Photo Credit: Mark Halpern

The BLAST payload, at right, is readied for launch from the Long Duration Balloon facility near McMurdo Station in December 2006. The telescope found that half of the starlight of the universe comes from young, star-forming galaxies billions of light years away.

After two years analyzing data from the Balloon-borne Large-Aperture Sub-millimeter Telescope (BLAST) project, an international group of astronomers and astrophysicists from the United States, Canada and the U.K. reported in the journal Nature this month that half of the starlight of the universe comes from young, star-forming galaxies several billion light years away.

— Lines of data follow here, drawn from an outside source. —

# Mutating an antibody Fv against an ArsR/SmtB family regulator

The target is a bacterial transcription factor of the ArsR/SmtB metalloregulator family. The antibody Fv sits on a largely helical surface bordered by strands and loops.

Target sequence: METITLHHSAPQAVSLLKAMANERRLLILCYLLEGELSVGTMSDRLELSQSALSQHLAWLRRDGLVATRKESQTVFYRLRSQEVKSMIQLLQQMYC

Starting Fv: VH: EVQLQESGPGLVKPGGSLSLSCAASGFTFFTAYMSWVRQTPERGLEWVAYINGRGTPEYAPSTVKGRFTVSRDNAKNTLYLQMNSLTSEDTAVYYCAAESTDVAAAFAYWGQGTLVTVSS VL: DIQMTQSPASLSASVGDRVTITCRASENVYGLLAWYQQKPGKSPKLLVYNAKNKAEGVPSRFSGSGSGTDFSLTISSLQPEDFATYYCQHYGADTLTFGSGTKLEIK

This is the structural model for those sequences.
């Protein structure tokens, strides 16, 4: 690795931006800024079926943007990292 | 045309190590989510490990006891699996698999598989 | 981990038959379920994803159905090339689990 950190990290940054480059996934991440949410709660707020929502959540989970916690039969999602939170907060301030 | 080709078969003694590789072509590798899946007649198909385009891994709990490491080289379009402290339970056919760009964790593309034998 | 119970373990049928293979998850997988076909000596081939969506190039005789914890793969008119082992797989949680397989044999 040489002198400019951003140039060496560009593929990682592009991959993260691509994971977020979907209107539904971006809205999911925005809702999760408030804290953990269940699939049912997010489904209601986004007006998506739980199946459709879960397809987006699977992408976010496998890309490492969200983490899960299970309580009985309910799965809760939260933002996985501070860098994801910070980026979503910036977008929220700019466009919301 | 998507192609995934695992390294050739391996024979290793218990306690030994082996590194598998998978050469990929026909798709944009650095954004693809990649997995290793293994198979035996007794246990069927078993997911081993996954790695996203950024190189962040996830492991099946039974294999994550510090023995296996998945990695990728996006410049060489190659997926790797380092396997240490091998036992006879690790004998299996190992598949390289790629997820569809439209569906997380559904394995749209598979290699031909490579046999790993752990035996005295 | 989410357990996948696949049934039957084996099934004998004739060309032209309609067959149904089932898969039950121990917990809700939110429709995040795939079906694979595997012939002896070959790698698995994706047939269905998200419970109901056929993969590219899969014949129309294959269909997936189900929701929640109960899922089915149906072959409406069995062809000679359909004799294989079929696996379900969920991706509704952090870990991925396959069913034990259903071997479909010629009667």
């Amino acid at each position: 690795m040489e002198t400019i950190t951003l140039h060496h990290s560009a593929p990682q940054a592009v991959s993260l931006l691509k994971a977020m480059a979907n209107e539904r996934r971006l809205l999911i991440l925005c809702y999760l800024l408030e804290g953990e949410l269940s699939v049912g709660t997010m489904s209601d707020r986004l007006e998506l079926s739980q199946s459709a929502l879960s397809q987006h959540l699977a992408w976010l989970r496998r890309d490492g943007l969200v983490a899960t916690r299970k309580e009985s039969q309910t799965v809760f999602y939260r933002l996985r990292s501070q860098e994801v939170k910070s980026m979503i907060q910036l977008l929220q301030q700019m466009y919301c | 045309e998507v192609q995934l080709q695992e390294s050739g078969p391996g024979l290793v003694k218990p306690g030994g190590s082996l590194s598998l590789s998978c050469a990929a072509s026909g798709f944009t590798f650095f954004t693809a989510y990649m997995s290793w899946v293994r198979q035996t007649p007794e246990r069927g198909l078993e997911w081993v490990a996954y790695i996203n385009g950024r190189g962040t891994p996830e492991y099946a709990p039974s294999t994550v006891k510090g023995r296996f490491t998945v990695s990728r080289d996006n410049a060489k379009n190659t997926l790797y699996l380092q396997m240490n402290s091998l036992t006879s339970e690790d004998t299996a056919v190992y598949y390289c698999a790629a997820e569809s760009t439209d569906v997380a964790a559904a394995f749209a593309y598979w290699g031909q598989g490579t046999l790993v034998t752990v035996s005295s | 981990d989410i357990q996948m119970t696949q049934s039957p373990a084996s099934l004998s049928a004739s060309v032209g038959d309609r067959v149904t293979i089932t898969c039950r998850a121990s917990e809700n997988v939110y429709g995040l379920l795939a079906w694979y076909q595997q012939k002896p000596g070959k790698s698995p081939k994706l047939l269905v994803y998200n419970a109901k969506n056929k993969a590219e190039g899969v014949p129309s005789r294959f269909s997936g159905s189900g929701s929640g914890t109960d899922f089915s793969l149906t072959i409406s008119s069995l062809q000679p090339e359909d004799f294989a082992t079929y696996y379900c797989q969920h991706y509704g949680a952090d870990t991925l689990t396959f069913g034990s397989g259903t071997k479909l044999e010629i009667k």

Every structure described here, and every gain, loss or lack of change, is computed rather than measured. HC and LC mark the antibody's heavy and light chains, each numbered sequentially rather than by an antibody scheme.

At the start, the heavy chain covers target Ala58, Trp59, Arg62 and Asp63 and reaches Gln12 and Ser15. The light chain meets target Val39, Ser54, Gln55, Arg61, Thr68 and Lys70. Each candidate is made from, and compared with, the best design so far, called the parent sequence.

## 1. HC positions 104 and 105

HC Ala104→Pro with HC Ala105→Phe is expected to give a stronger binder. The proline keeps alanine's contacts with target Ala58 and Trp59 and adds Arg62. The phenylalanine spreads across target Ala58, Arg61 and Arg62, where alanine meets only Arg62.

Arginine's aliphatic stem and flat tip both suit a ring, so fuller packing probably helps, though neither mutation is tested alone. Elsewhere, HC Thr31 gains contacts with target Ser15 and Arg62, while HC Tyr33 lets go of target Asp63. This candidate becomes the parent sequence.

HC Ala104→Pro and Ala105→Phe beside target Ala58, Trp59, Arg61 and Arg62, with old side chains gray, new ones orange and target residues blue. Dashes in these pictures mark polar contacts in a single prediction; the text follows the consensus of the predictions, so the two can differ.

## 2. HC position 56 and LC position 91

Led by Mark Devlin , a professor of Astronomy and Astrophysics at the University of Pennsylvania , the scientists launched the two-ton telescope in December 2006 from near McMurdo Station in Antarctica using a long-duration balloon that carried the instrument 39 kilometers above the Earth.

Flying the telescope above much of the atmosphere allowed the BLAST team to peer out into the distant universe at wavelengths nearly unattainable from the ground to help solve a mystery that began years ago.

In the 1990s, NASA’s COBE satellite   discovered a nearly uniform glow of submillimeter light, known as the Far Infrared Background. Scientists believed this radiation was coming from warmed dust enshrouding bright young stars, but the nature of the galaxies that contain the dust had remained a mystery.

“Stars are born in clouds of gas and dust,” explained Barth Netterfield , a cosmologist in the Department of Astronomy & Astrophysics at University of Toronto . “The dust absorbs the starlight, hiding the young stars from view. The brightest stars in the universe are also the shortest lived, and many never leave their stellar nursery. However, the warmed dust emits light at far-infrared and submillimeter wavelengths — invisible to the human eye, but visible to the sensitive thermo-detectors on BLAST.”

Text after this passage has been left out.